--- Dataset extract Enclosed Below ---

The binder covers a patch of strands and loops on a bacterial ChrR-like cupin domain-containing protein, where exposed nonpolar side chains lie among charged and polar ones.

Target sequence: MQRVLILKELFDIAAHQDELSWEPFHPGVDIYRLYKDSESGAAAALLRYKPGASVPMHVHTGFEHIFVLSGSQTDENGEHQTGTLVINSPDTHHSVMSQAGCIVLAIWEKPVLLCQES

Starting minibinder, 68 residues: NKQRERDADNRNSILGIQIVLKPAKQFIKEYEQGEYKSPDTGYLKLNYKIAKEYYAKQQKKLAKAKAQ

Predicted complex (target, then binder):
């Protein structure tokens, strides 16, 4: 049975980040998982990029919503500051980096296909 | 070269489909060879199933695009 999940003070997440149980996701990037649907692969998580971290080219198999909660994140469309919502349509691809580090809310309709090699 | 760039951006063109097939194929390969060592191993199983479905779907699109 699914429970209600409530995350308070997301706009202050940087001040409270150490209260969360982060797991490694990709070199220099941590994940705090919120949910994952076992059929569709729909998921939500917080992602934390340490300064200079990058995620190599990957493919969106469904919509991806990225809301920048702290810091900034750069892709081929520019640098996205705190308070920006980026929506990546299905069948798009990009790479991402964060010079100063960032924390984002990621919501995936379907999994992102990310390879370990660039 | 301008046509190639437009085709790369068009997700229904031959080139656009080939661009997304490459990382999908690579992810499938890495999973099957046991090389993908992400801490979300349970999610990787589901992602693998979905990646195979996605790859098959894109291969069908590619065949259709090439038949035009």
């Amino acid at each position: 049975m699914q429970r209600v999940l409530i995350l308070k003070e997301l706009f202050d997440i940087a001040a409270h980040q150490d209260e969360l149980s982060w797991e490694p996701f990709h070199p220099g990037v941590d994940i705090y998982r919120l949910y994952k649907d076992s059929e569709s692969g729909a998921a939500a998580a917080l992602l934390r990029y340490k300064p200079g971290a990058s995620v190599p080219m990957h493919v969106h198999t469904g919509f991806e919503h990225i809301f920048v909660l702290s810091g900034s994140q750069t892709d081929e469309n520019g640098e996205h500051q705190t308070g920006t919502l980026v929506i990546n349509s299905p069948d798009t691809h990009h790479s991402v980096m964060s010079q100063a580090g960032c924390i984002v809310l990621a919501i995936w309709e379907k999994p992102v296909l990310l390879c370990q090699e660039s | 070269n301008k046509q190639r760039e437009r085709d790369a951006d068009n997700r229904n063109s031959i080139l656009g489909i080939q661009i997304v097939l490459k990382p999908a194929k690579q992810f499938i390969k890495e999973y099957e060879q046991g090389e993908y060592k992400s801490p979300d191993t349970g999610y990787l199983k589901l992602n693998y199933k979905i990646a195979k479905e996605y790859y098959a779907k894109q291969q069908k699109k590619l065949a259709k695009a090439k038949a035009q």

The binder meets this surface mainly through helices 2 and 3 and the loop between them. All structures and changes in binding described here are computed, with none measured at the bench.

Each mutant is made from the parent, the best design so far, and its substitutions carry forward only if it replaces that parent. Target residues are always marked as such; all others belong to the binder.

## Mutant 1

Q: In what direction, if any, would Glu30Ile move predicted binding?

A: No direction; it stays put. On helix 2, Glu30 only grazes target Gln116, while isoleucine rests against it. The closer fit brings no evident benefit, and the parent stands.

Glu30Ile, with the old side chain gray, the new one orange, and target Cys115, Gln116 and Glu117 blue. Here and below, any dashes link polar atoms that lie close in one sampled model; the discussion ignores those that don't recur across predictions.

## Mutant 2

--- End of Enclosed Dataset extract ---

Your instructions —
For this exercise, return every line from the data that holds the string "parent".

Exercise response —
Each mutant is made from the parent, the best design so far, and its substitutions carry forward only if it replaces that parent. Target residues are always marked as such; all others belong to the binder.
A: No direction; it stays put. On helix 2, Glu30 only grazes target Gln116, while isoleucine rests against it. The closer fit brings no evident benefit, and the parent stands.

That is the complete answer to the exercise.